**Aim of the task:**
Please give back, word for word, only the lines starting at the one containing "H34W/A103S near target" and ending at the one containing "Student: Does I60G/L106G" within the material below.

**Task data:**
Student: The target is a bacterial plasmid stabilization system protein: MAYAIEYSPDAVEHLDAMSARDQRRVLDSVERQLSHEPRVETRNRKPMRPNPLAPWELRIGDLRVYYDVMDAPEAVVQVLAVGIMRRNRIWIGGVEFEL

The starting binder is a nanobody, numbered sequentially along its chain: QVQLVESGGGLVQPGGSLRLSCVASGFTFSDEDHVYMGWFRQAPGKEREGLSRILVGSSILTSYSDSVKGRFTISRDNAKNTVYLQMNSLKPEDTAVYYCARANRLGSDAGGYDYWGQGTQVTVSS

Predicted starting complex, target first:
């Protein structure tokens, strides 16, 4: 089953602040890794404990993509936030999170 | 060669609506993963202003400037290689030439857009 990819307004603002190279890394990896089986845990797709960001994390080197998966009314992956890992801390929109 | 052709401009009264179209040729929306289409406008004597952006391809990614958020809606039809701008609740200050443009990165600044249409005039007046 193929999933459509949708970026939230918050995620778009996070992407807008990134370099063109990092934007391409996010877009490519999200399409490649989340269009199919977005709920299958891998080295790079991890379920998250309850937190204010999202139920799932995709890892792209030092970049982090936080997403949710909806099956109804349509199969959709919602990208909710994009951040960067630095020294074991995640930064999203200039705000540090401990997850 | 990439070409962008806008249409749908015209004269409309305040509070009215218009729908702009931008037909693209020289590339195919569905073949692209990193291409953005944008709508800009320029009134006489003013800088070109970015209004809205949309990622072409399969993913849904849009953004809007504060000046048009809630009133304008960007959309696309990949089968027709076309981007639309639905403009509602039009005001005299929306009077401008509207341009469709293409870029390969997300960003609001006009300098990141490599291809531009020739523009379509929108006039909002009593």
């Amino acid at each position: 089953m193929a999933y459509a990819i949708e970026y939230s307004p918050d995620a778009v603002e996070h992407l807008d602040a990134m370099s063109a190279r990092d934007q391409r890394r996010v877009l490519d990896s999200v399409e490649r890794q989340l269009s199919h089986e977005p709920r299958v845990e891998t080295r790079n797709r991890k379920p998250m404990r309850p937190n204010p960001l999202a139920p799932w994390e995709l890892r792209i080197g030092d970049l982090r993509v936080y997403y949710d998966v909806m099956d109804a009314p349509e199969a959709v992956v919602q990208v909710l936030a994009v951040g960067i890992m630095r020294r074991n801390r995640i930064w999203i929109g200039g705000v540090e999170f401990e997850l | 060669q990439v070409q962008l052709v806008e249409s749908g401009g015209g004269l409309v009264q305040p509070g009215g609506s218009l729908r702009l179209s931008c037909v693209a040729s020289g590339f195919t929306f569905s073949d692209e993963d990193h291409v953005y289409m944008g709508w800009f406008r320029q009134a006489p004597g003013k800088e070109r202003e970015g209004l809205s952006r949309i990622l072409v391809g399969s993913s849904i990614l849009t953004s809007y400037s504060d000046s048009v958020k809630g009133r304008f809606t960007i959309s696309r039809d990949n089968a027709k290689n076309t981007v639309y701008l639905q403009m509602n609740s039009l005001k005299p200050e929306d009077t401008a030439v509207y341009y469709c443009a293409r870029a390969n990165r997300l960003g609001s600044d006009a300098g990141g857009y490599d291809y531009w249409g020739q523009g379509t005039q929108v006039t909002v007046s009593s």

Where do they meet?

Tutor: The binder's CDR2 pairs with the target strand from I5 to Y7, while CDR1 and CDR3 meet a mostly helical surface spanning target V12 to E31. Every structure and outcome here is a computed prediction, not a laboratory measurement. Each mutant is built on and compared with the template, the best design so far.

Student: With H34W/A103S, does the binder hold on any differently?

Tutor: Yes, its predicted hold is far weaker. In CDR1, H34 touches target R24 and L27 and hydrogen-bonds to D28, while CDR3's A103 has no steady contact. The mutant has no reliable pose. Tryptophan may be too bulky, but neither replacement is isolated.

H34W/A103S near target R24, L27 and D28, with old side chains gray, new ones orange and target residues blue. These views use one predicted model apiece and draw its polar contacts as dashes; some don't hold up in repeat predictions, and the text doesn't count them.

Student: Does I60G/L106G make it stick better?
--
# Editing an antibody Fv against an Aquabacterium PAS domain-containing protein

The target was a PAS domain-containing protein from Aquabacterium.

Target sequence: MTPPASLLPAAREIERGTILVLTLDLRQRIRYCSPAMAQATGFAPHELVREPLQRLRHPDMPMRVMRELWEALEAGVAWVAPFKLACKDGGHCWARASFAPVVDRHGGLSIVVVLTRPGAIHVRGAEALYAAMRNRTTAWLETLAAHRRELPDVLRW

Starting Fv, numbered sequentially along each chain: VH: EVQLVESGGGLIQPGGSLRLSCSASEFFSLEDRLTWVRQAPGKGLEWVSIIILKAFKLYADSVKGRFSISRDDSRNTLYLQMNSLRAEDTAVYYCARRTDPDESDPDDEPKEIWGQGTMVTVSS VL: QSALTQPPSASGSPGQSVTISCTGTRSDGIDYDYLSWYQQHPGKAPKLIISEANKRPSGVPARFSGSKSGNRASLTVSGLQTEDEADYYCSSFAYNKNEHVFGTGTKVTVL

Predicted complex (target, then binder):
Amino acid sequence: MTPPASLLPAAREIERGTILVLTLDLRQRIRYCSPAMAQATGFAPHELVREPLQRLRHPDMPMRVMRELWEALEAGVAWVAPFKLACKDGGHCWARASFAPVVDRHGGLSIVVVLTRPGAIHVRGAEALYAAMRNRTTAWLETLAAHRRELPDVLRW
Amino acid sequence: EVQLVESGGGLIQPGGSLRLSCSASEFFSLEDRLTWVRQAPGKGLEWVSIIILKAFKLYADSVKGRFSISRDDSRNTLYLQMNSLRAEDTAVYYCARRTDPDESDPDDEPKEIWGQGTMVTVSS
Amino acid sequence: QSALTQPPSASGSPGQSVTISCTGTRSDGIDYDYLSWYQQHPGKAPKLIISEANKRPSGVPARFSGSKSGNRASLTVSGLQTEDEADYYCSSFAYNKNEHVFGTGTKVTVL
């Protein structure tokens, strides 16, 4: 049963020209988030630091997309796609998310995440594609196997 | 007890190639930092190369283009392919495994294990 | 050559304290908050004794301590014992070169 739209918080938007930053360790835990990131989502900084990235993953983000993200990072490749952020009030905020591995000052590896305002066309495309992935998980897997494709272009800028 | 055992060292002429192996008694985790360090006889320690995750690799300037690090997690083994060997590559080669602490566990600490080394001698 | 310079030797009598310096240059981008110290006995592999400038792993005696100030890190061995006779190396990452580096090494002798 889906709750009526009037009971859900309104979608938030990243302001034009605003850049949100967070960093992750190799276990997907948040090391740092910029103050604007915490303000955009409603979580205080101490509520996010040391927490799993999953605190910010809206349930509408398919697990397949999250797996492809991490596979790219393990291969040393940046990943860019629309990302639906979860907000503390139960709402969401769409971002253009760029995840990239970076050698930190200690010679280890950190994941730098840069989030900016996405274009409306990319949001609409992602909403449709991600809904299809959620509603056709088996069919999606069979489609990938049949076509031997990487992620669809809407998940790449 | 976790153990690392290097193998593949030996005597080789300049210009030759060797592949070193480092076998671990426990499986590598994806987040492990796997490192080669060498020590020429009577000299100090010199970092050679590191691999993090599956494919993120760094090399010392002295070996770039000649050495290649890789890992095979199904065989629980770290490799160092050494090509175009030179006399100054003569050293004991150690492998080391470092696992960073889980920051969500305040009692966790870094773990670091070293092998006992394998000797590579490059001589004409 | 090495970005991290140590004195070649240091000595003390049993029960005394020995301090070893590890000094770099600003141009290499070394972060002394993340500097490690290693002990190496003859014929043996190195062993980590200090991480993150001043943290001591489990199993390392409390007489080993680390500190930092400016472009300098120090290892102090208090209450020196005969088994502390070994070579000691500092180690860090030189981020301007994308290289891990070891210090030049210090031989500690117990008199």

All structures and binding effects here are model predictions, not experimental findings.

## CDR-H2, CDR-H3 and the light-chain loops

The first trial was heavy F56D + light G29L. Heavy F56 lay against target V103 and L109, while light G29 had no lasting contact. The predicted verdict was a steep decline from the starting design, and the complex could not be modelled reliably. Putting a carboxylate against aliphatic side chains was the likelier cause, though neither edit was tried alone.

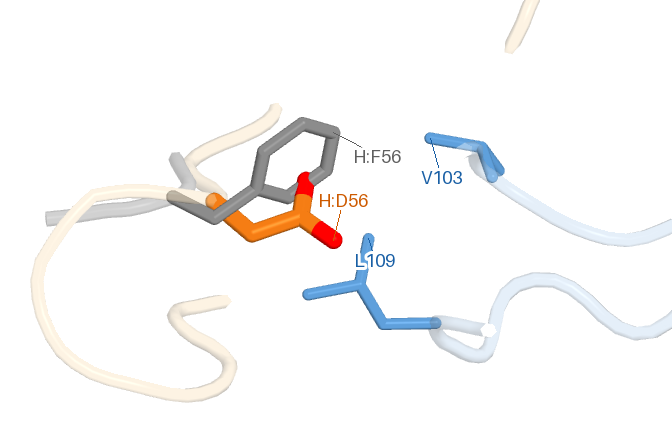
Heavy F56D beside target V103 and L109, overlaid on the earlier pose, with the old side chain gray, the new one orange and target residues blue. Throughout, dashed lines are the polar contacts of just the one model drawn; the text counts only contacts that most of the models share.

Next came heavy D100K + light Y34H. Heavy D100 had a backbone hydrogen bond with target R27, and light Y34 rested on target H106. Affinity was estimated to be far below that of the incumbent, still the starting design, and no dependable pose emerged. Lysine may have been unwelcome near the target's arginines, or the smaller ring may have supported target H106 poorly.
==
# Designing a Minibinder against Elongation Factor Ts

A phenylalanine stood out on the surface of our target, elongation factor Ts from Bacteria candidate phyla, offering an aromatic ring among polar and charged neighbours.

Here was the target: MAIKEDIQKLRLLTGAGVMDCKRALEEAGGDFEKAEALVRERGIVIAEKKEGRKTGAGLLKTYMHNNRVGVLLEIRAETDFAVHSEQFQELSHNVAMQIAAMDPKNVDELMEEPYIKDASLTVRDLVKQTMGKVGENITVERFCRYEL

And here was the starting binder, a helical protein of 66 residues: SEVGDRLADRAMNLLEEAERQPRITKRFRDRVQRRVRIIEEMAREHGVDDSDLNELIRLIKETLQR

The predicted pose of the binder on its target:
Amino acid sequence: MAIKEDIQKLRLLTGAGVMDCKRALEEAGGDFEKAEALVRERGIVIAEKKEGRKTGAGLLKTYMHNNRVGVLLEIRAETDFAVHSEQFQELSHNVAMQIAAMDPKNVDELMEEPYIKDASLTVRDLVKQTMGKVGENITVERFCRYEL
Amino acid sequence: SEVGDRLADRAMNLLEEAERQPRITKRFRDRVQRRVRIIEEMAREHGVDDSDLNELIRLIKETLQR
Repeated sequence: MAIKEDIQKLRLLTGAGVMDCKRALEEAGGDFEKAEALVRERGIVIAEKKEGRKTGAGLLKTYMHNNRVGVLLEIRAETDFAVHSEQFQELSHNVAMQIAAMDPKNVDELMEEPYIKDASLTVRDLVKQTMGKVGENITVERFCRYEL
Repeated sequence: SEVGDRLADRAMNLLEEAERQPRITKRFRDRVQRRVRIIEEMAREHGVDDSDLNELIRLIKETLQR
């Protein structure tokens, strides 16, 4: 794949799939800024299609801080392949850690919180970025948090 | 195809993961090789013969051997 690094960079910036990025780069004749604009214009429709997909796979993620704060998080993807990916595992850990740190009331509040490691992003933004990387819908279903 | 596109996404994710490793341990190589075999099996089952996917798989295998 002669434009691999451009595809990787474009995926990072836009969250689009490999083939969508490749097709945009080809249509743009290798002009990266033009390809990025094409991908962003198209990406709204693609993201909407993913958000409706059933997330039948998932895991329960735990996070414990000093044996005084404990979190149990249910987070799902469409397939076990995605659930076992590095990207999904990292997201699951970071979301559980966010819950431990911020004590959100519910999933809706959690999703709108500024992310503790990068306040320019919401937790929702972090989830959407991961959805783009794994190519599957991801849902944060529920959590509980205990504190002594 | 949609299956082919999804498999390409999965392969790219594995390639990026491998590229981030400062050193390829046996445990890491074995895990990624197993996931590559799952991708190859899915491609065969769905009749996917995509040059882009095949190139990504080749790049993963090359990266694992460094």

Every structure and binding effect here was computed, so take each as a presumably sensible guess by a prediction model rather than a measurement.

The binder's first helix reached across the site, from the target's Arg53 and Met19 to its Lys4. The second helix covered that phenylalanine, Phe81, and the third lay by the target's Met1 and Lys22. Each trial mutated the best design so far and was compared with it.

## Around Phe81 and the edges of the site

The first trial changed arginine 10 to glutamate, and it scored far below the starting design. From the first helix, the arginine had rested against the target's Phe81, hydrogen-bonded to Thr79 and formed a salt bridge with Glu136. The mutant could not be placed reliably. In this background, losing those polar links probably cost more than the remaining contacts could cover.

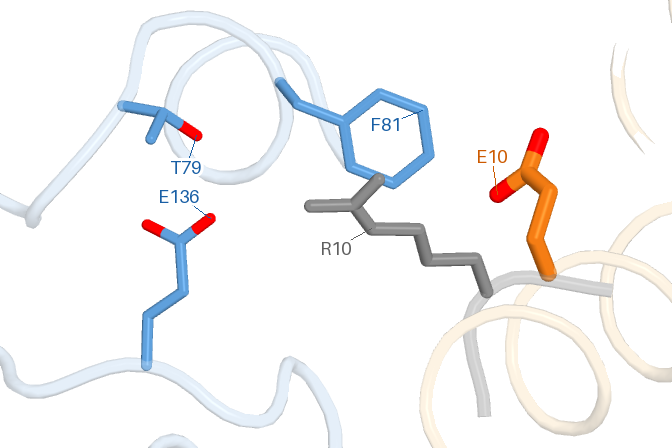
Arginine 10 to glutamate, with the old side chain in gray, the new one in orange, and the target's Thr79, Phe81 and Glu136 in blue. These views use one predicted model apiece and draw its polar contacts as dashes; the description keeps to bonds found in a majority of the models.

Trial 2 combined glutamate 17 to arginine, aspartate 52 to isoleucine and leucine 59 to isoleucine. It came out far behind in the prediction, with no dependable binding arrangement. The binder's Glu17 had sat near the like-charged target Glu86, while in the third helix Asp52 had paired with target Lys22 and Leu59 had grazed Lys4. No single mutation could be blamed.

**Task result:**
H34W/A103S near target R24, L27 and D28, with old side chains gray, new ones orange and target residues blue. These views use one predicted model apiece and draw its polar contacts as dashes; some don't hold up in repeat predictions, and the text doesn't count them.

Student: Does I60G/L106G make it stick better?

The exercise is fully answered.